LOS ANGELES – As wildfires were charging across Southern California, nearly two dozen water-dropping helicopters and two massive cargo planes sat idly by, grounded by government rules and bureaucracy.
It took as long as a day for Navy, Marine and California National Guard helicopters to get clearance early this week, in part because state rules require all firefighting choppers to be accompanied by state forestry “fire spotters” who coordinate water or retardant drops. By the time those spotters arrived, the powerful Santa Ana winds stoking the fires had made it too dangerous to fly.
“The weight of bureaucracy kept these planes from flying, not the heavy winds,” Republican U.S. Rep.
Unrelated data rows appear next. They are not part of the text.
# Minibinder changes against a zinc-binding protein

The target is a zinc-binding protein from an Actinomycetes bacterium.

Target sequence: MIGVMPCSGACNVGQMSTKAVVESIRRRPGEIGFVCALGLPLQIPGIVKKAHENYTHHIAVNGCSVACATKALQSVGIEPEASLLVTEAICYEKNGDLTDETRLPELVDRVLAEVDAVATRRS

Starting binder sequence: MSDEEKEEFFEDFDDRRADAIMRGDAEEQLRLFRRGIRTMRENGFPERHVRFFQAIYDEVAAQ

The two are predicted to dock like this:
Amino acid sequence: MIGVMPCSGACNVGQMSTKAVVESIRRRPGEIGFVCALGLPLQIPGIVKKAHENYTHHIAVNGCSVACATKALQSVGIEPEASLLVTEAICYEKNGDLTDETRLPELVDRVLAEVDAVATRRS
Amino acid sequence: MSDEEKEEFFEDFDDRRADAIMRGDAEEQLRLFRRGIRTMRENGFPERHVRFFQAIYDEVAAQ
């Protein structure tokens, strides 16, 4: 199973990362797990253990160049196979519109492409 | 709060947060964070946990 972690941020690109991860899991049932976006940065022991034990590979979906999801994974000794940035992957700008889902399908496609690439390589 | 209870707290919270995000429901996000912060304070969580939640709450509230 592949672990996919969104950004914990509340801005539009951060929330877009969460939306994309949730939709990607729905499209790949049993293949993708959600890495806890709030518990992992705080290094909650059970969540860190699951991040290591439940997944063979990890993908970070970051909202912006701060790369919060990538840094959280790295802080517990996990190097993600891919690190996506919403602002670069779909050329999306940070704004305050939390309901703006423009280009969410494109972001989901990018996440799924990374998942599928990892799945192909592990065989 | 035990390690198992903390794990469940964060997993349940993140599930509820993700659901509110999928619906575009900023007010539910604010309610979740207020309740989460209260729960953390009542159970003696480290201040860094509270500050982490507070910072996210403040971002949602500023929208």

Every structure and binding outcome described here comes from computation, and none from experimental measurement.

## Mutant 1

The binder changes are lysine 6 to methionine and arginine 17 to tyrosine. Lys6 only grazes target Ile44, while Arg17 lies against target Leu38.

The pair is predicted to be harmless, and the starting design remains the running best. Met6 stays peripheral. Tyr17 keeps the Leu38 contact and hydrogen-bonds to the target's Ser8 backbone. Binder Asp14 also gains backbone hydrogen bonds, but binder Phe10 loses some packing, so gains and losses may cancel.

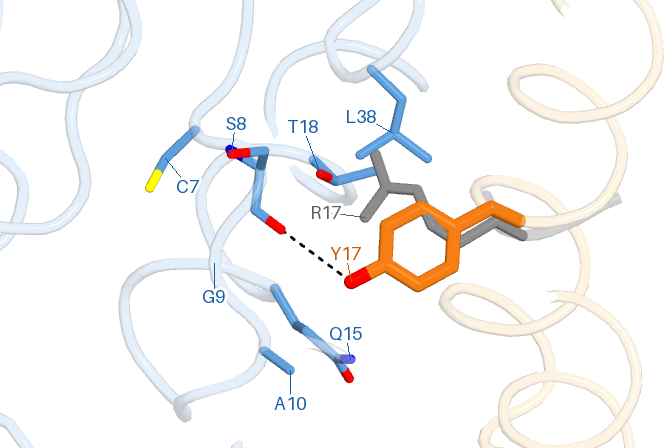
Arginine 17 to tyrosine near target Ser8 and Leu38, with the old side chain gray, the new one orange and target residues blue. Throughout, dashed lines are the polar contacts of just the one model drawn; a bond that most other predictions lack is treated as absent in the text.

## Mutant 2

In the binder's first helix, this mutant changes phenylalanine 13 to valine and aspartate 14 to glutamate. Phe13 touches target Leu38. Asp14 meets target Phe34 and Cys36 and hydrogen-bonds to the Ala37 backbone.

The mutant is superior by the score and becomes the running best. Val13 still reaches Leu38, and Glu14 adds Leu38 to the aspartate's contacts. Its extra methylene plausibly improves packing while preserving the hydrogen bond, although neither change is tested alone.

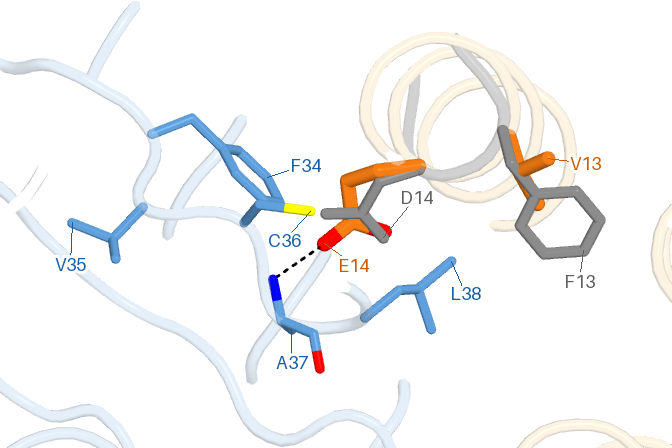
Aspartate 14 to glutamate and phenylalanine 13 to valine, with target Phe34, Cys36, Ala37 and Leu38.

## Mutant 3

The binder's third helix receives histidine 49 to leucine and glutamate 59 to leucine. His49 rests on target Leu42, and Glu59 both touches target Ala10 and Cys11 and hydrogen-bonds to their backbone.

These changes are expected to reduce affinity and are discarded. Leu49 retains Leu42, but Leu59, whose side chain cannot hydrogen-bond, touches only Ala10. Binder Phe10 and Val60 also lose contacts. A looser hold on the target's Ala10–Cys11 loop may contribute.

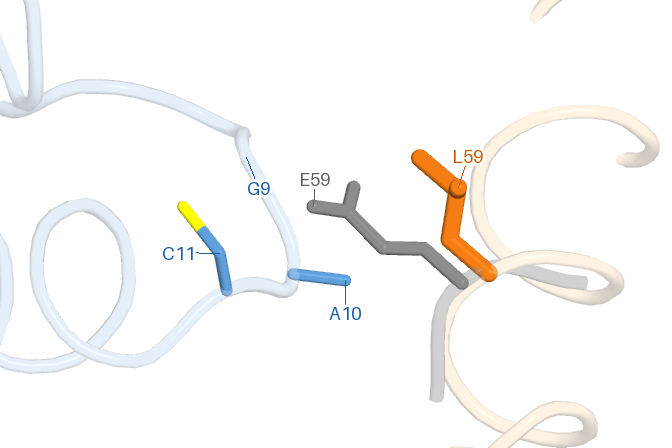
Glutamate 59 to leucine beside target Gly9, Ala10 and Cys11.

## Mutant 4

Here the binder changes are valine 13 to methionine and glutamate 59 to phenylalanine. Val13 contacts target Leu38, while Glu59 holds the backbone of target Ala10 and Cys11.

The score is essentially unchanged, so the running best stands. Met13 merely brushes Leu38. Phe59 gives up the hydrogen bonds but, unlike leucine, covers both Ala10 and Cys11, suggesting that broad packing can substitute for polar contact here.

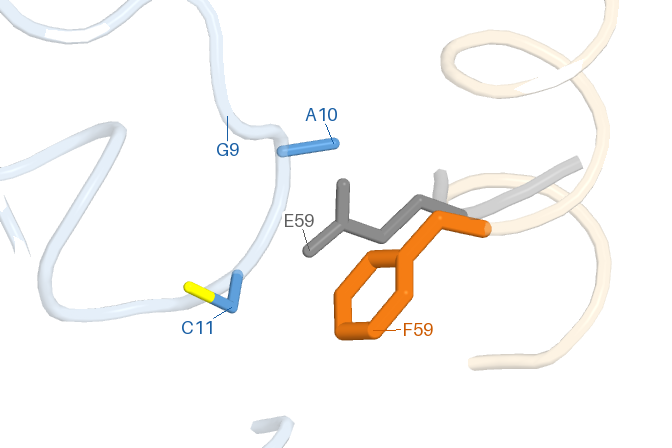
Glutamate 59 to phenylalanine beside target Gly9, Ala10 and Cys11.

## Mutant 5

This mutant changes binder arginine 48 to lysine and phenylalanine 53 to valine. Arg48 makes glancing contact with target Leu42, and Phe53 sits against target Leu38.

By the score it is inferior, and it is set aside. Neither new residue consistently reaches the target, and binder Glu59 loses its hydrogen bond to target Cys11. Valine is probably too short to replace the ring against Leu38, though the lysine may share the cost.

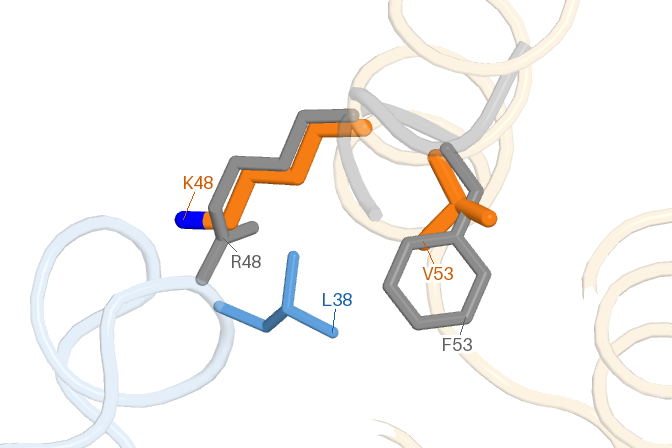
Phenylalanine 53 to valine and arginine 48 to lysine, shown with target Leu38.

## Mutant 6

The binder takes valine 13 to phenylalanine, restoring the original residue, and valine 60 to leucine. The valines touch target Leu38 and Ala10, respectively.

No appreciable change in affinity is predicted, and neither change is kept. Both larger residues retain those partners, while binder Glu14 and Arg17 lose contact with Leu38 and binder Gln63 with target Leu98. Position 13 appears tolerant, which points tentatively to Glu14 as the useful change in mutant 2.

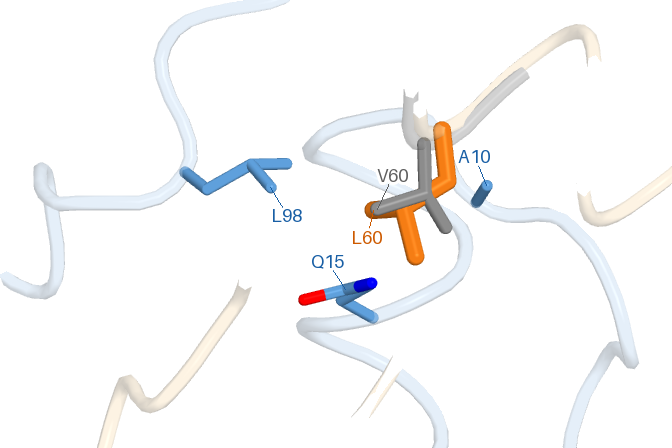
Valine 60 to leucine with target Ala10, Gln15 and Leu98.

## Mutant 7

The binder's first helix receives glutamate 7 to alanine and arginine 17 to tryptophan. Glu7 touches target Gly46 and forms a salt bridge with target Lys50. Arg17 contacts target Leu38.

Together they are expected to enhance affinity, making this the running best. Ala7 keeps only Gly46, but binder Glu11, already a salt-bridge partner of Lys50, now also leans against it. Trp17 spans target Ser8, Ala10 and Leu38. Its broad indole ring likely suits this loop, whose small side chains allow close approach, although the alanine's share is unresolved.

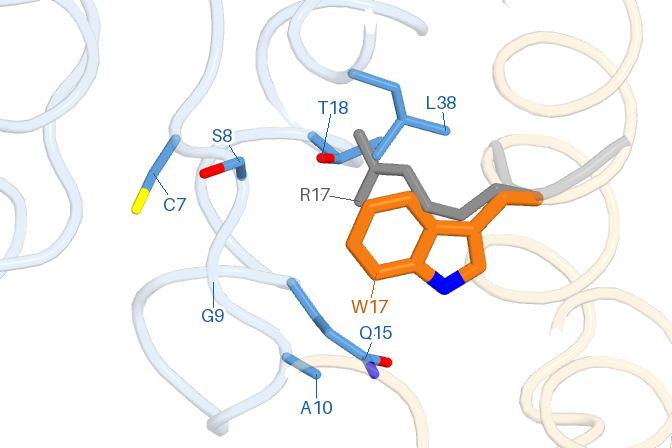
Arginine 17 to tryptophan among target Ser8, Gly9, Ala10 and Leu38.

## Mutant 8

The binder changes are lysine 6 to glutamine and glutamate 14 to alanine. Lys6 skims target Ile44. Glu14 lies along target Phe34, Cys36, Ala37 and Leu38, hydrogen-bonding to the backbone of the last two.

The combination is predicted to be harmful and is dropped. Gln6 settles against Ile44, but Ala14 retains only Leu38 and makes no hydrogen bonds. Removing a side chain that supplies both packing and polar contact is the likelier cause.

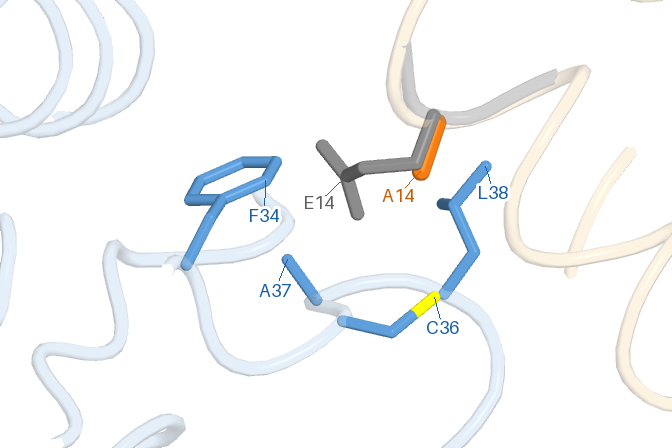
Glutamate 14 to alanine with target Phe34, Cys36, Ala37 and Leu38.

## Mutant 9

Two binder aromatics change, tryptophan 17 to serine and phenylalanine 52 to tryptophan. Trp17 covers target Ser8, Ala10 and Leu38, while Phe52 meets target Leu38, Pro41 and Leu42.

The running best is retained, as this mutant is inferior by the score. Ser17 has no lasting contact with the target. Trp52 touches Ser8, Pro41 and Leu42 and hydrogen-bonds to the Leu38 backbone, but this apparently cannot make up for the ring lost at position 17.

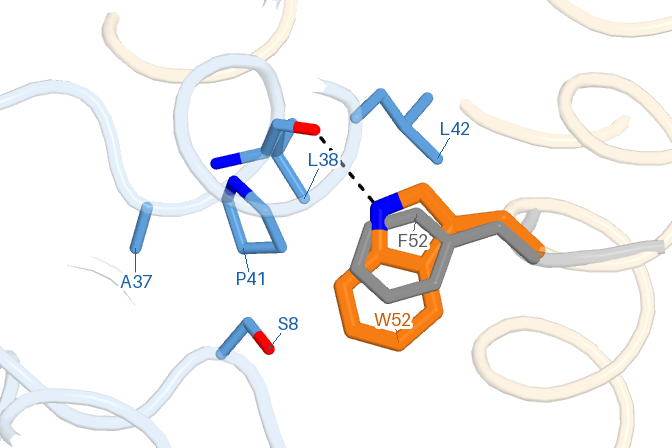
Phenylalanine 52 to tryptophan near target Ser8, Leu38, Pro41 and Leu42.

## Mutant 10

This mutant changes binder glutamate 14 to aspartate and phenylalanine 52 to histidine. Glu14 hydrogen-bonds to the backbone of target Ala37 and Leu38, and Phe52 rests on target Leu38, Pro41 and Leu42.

Dana Rohrabacher told The Associated Press. “When you look at what’s happened, it’s disgusting, inexcusable foot-dragging that’s put tens of thousands of people in danger.”
The spotters have 24 hours to report for duty, and it took nearly all that time for them and the National Guard crews to assemble.
After the all of endless days of the California fire quagmire, it’s time for America to admit that it can’t win this battle. We must immediately withdraw our forces and go home. But until our so-called “leaders” in Washington wise up to the folly of their current course, all we can do is ask ourselves, “why does fire hate us?”.
We think ourselves so sophisticated with our electricity and our central heating, but if fire hadn’t paved the way for us, we’d be lost.
We offend fire by occupying the holy lands of burnable, burnable forests with our “fireless” nuclear power plants, claiming that we are “better than mere flames”. We laugh at fire’s “primitiveness” and “simplicity”.
How foolish fighting fire is. And what a waste of resources in a country where there are children without health insurance.
I, for one, don’t blame it. And I am ashamed to be an American.
After all, it’s not called “the combustion of peace” for nothing.